Performance of turbo code with the interleavers of length 4096 under AWGN channel

From Fig. 9 (N = 4096-bits), one can observe that, for the low values of Eb/N0, the performances of all interleavers are nearly identical. However, for the higher values, the chaotic interleaver outperforms the DGI interleaver.

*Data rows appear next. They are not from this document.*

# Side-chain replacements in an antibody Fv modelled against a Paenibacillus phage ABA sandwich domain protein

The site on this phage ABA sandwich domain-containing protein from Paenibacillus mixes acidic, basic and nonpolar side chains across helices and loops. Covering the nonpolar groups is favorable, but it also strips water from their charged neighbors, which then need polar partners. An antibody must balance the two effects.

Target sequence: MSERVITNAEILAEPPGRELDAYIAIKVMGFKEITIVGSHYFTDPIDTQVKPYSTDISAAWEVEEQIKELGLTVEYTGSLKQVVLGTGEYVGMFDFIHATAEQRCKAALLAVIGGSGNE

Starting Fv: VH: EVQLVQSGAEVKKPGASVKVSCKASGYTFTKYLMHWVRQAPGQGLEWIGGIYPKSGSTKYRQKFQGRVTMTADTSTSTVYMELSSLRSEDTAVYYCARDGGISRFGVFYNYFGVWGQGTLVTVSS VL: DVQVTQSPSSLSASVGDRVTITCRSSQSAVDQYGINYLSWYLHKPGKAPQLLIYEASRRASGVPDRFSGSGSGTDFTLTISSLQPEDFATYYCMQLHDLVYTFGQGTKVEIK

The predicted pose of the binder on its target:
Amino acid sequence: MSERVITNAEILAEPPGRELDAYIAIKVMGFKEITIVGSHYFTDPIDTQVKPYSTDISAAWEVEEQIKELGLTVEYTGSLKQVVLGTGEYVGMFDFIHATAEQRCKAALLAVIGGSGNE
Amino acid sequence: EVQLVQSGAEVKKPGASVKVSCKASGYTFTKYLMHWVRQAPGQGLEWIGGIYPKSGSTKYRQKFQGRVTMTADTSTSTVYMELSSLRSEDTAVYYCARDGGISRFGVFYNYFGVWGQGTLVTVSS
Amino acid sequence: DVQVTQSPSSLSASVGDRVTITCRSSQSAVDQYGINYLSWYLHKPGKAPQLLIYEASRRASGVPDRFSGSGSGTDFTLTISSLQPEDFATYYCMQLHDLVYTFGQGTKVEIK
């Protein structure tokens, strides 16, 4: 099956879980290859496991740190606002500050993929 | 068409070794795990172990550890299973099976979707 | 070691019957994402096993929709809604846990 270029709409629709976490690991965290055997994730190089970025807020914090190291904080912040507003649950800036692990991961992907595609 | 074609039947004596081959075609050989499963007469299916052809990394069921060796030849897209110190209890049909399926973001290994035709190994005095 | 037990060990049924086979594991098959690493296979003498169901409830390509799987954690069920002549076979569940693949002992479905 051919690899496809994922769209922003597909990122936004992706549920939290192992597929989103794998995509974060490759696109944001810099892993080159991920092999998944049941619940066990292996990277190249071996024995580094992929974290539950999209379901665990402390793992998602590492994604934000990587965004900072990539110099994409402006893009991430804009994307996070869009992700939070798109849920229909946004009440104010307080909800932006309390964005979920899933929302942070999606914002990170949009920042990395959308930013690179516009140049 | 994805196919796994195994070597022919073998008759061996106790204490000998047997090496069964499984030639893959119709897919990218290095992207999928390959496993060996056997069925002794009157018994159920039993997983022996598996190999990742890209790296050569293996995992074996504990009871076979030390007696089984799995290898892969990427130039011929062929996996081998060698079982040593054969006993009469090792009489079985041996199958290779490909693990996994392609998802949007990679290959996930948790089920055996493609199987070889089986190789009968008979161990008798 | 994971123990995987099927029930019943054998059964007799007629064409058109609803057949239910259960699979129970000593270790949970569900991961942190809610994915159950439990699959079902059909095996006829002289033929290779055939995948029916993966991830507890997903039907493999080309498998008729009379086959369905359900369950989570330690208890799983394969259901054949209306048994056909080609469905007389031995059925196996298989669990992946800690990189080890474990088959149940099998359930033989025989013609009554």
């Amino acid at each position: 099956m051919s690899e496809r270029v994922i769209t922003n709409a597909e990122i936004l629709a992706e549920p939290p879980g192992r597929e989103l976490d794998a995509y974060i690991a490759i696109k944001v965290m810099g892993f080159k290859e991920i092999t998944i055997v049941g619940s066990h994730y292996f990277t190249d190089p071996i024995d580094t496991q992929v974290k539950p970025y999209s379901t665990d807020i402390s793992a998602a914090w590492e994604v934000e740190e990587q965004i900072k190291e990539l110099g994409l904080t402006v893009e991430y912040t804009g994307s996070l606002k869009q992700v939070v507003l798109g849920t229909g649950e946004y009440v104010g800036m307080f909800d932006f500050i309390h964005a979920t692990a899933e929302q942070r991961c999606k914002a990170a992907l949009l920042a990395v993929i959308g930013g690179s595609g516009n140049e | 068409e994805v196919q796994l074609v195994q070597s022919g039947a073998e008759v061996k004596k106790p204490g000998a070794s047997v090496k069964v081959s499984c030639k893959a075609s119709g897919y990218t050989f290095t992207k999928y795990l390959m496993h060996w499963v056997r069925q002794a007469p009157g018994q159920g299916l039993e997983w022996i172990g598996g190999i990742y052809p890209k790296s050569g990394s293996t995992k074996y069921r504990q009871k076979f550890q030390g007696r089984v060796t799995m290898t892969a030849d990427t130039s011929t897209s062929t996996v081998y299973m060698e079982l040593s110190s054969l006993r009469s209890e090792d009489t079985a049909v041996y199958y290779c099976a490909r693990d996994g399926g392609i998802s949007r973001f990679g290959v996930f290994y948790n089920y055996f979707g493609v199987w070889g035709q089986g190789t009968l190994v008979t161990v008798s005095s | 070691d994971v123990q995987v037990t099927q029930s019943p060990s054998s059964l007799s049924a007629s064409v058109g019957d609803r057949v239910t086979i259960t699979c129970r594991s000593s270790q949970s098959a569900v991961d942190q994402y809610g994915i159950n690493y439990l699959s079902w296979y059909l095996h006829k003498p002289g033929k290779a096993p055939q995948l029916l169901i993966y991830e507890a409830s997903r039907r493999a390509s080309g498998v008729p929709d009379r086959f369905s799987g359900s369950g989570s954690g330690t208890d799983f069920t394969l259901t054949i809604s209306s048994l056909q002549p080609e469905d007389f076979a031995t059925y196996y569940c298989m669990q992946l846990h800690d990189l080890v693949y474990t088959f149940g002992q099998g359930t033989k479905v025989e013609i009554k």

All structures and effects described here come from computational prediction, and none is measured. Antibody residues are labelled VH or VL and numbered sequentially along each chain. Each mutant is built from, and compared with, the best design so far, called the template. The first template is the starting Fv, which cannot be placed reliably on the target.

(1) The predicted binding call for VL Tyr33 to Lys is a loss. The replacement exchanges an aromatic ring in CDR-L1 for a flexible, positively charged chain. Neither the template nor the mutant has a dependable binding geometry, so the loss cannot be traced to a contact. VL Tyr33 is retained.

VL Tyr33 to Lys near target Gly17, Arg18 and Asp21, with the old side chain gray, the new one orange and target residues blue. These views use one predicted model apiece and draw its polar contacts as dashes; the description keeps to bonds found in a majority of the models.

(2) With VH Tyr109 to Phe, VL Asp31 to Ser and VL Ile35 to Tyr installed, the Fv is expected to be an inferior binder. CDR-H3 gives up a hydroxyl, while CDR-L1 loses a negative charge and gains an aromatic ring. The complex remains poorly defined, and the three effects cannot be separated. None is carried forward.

Figures 10 and 11 present the performance of different interleavers over Rayleigh channel. Figure 10 (N = 169-bits) exhibits that all the employed interleavers perform much similar to each other and no significant difference is observed.

Fig. 10
figure 10

Performance of turbo code with the interleavers of length 169 under Rayleigh channel

Fig. 11
figure 11

Performance of turbo code with the interleavers of length 4096 under Rayleigh channel

Figure 11 (N = 4096-bits) shows that the chaotic interleaver outperforms the DGI interleaver especially when Eb/N0 exceed 4.5 dB. For BER = 1.946 × 10–5 one finds Eb/N0 = 5 dB for DGI interleaver and Eb/N0 = 4.864 dB for chaotic interleaver which is a difference of 0.136 dB. As longer the interleaver length is, as better the BER performance of the chaotic interleaver.

5 Conclusion

In this paper, chaotic signals generated from lozi map were analyzed and applied in the design of a chaotic interleaver. While the chaotic interleaver belong to the deterministic category of interleavers, there is no need to transmit all interleaver look up table, which reduces the memory usage and the latency. compared with random interleaver and Dithered Golden Interleaver, chaotic interleaver has low latency, low complexity of implementation and enhance the security of the encoded data. The chaotic interleaver for turbo codes may find its application in satellite communications. The effectiveness of chaotic interleaver in the Interleave- Division Multiple-Access schemes will be a subject of a future work.